In the context of professional journalism, Ms. Jenkins' suggestion of a double standard seems to miss the rather significant difference between the hands-on, low-volume environment of traditional journalism and that of the often impersonal, automated, high-volume Internet. In cases where the protections of Section 230 are put into play, one of the primary issues involves the distinction between deliberate, hands-on editorial control—a newspaper, for example—and the generally robotic operation of the Net. To frame it in the older, more traditional concepts of the world in which many media organizations were incubated, the phone company wasn't responsible for the conversations of its customers, but letters to the editor were always a different matter entirely. It's a similar double standard, in no small part due to Section 230's place within the federal laws that govern large-scale telecommunications enterprises.
Mr. Seigenthaler ran into a legal barrier when he attempted to obtain the identity of his defamer; the ISP would not—and legally could not—simply hand over the name of one of its customers on demand. While it's true that BellSouth couldn't be made liable for defamation posted on Wikipedia's site by one of its customers, and equally true that Section 230 is the legal mechanism responsible for the ISP's lack of responsibility in this case, the logical connection between the ISP's request for a court order and the protections offered by Section 230 is fuzzy at best. Even if Section 230 didn't exist at all, Mr. Seigenthaler's efforts to clear his name wouldn't necessarily have resulted in culpability on BellSouth's part, or for that matter the discovery of his defamer. The likely effect would have been a deep chill on free speech, and in fact this seems to have been one of John Seigenthaler's main concerns at the time, according to the same Wikipedia article on the controversy.
On 9 December, Seigenthaler appeared on C-SPAN's Washington Journal with Brian Lamb hosting. He said he was concerned that other pranksters would try to spoof members of Congress or other powerful figures in government, which may then prompt a backlash and turn back First Amendment rights on the Web.
As it turned out, Mr. Seigenthaler received a written apology from his character assassin, so although it seems he wasn't contemplating legal action against Mr. Chase anyway, a court order requiring the ISP to identify one of its customers was unnecessary.
The idea of modifying Section 230 to better address current issues in the publishing arena isn't without merit by any means, and the idea has its proponents in the media, and in the legal profession, too. But simply doing away with Section 230 and the protection it provides—whether it's BellSouth or Craigslist—is clearly not a practical solution.
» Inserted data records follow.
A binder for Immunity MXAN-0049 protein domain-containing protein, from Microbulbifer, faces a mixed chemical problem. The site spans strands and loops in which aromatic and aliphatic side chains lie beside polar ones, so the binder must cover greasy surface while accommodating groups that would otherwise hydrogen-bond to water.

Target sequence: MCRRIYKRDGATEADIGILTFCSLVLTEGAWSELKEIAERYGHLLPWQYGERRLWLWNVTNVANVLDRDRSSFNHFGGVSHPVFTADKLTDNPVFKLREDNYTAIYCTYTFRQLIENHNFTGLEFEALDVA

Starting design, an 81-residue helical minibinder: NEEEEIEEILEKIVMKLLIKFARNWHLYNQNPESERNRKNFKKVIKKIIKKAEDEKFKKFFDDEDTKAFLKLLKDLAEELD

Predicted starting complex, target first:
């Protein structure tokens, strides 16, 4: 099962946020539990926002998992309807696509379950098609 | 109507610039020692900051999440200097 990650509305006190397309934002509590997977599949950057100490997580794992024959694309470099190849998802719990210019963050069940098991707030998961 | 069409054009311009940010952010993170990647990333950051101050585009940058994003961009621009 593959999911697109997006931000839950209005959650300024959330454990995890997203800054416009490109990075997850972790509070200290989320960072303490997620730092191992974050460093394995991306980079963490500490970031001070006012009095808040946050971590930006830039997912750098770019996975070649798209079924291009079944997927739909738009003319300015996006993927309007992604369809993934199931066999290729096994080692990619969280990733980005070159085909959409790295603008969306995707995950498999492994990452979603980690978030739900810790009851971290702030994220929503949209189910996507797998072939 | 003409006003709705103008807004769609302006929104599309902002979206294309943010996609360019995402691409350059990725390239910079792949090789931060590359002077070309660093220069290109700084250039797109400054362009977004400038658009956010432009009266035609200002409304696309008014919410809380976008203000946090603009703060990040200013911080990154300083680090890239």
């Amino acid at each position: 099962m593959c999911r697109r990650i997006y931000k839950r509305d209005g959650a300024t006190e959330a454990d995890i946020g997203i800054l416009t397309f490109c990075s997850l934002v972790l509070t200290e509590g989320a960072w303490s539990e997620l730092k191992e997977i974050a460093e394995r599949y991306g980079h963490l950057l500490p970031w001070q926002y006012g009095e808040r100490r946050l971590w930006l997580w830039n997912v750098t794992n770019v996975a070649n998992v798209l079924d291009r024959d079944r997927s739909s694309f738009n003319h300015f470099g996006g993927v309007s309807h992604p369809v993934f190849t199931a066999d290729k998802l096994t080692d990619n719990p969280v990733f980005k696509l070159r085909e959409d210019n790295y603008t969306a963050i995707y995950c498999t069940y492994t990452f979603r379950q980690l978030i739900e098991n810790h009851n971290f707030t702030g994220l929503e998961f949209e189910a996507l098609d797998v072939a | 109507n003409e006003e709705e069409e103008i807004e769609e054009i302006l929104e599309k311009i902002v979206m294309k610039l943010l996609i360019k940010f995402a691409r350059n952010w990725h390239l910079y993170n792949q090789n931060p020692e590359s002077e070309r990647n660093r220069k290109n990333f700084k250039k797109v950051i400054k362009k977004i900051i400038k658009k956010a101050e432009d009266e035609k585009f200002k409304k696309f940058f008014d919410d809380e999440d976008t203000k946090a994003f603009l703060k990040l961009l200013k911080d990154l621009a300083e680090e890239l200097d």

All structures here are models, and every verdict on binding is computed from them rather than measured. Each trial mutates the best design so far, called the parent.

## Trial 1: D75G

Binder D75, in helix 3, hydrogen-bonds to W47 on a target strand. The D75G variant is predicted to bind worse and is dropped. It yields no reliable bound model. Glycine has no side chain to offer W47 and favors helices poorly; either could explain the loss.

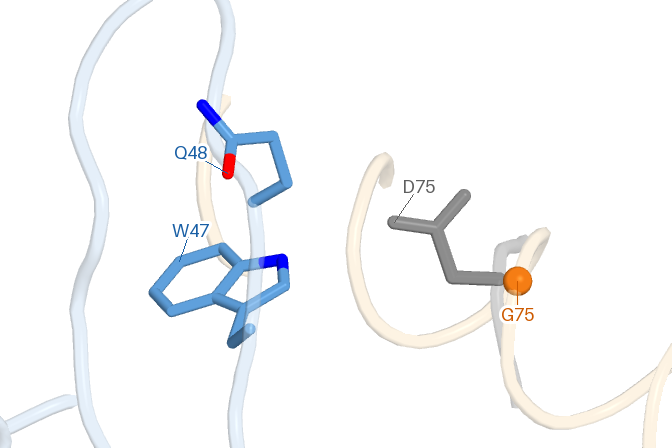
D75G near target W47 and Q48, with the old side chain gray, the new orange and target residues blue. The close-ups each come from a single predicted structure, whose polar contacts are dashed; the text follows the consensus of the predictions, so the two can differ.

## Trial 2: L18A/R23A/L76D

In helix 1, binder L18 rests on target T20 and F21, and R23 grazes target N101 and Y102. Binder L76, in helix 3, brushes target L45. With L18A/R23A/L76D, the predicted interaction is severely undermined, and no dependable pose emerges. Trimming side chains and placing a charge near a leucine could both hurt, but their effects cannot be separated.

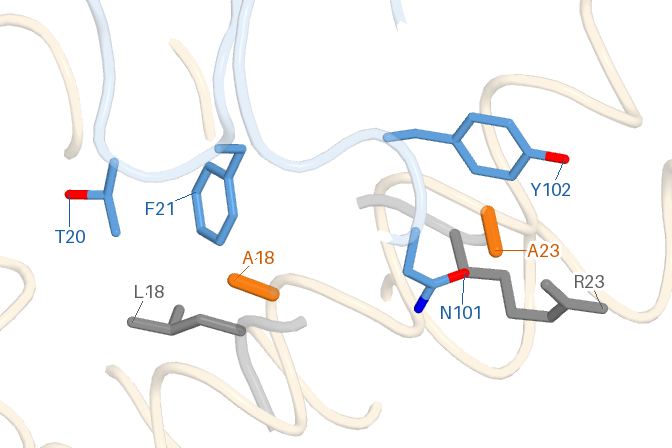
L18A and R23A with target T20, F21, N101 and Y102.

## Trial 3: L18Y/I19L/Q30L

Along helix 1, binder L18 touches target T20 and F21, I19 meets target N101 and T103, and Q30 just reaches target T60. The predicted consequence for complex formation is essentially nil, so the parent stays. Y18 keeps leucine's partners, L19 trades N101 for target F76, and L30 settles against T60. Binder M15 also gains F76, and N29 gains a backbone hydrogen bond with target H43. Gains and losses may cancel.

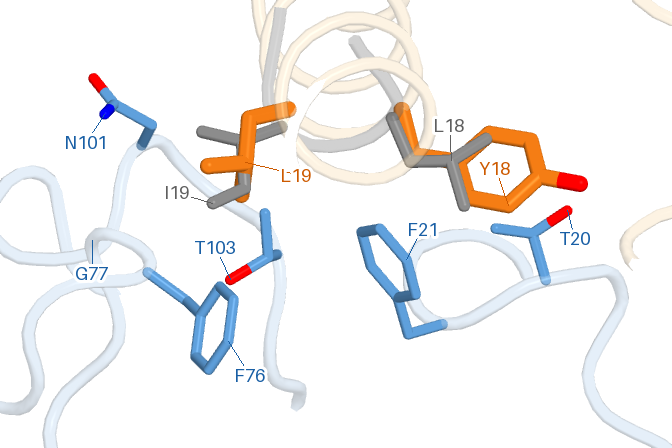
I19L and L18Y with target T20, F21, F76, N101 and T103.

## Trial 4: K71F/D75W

Newspapers, and similar organizations that rely on external sources for information, aren't exempt from the benefits of Section 230, either. Their online forums—blogs or otherwise—become a liability when externally-generated content is modified, but that's true of any online forum, newspaper or not. Private-sector bloggers may enjoy a greater level of irresponsibility than their commercial counterparts, but neither can cross the line of libel with impunity. A reckless disregard for the truth doesn't indicate an intrinsic problem with Wikipedia, or BellSouth, or Section 230; it's just part and parcel of the free flow of information. It ain't perfect, but it's still pretty good.